O posicionamento do Conselho se baseia em estudos que apontam dados estatísticos sobre automedicação, intoxicações, internações e até óbitos em decorrência do consumo incorreto ou abusivo de medicamentos, inclusive os que dispensam receita.
Muitos pacientes cometem erros, abusos e sofrem consequências adversas devido à automedicação. Como exemplo, pode-se citar que em pacientes que se automedicam, a ocorrência de eventos adversos é 28% superior quando comparada com os pacientes que não fazem a prática da automedicação.
Para o presidente do Conselho, Marcelo Polacow, a proposta da emenda apresentada pelo deputado Domingos Sávio é o tipo de iniciativa que possui caráter único e exclusivamente comercial e sem comprometimento com a saúde da população. “Medicamentos não são produtos comuns e não podem ser banalizados. Temos muitos dados que comprovam que o uso inadequado de medicamentos é uma das principais causas de intoxicação no país e que isso representa importantes custos para a saúde, não só ao SUS, mas também à toda rede privada e planos de saúde”.
O CRF-SP é a maior entidade fiscalizadora de estabelecimentos farmacêuticos do país, com mais de 80 mil fiscalizações anuais em farmácias, drogarias, hospitais, indústrias, laboratórios, transportadoras, mais de 77 mil profissionais inscritos e 35 mil estabelecimentos registrados no Estado.
Criada Frente Parlamentar em Defesa da Assistência Farmacêutica
Em evento realizado na quarta-feira, 10 de maio, deputados da Assembleia Legislativa do Estado de São Paulo (Alesp) lançaram oficialmente a Frente Parlamentar em Defesa da Assistência Farmacêutica. O grupo suprapartidário pretende discutir e propor ações para o fortalecimento e ampliação da atuação dos profissionais dessa área no Estado, com o objetivo de aprimorar a legislação e as políticas públicas que tratam do assunto. A questão do uso racional de medicamentos, por exemplo, é um dos temas prioritários.

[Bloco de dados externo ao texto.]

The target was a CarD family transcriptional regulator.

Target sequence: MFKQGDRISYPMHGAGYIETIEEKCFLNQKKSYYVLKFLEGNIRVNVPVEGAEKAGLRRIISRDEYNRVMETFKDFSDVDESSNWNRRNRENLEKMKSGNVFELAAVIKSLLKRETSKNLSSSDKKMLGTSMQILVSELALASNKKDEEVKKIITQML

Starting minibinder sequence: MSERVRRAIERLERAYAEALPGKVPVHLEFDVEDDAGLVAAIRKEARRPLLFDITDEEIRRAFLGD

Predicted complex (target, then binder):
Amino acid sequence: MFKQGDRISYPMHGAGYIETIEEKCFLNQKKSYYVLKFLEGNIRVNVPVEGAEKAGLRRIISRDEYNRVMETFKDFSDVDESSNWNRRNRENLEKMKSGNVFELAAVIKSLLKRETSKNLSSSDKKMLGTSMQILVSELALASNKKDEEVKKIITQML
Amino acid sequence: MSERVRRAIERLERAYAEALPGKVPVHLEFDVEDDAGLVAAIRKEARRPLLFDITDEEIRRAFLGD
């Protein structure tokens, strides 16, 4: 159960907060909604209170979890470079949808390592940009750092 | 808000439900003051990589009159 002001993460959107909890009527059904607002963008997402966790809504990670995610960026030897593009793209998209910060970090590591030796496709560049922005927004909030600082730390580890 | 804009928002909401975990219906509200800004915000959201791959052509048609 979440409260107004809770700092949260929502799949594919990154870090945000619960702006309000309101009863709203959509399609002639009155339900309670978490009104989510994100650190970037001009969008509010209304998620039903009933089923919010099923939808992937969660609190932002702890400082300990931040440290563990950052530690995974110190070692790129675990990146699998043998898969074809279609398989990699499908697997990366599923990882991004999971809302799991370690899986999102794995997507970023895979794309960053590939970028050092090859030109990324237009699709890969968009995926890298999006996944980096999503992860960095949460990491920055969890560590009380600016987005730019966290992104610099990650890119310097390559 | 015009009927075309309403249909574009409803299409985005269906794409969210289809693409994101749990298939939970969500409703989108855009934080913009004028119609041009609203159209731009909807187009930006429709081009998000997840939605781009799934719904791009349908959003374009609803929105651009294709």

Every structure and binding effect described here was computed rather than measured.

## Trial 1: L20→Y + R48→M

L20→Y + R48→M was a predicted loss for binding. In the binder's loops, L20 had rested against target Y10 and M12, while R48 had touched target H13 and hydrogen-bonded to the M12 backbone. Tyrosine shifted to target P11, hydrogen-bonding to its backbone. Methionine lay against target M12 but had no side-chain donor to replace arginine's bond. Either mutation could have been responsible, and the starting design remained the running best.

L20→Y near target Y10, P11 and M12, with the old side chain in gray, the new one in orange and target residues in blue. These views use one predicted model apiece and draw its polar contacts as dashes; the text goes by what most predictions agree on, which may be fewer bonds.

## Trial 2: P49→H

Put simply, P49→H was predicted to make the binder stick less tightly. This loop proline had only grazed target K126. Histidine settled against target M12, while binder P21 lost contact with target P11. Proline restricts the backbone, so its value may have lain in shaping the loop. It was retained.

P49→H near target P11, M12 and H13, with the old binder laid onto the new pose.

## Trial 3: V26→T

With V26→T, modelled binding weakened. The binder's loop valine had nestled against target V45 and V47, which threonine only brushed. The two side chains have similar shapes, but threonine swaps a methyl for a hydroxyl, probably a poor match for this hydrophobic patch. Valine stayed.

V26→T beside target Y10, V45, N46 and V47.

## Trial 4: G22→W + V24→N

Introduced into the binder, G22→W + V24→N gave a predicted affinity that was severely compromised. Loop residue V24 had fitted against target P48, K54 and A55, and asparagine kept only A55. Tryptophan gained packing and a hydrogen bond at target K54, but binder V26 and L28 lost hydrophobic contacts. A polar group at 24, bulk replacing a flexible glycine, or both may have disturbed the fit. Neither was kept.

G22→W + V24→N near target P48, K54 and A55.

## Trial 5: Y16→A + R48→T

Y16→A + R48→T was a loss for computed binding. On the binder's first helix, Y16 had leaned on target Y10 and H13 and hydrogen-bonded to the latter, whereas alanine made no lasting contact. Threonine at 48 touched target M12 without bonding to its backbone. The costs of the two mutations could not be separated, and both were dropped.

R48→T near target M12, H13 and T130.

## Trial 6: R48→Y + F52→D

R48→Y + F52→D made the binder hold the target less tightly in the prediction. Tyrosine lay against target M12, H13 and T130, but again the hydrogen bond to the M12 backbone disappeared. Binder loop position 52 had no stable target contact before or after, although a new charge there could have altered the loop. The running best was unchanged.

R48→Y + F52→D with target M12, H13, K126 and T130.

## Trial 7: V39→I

A Frente Parlamentar também nasceu para realizar e apoiar debates, simpósios, seminários e outros eventos pertinentes que tratem de temas importantes relacionados à assistência farmacêutica. Há o compromisso de criar um grupo de trabalho para discutir ações que garantam a presença de farmacêuticos aos usuários de medicamentos em todas as unidades públicas de saúde paulistas.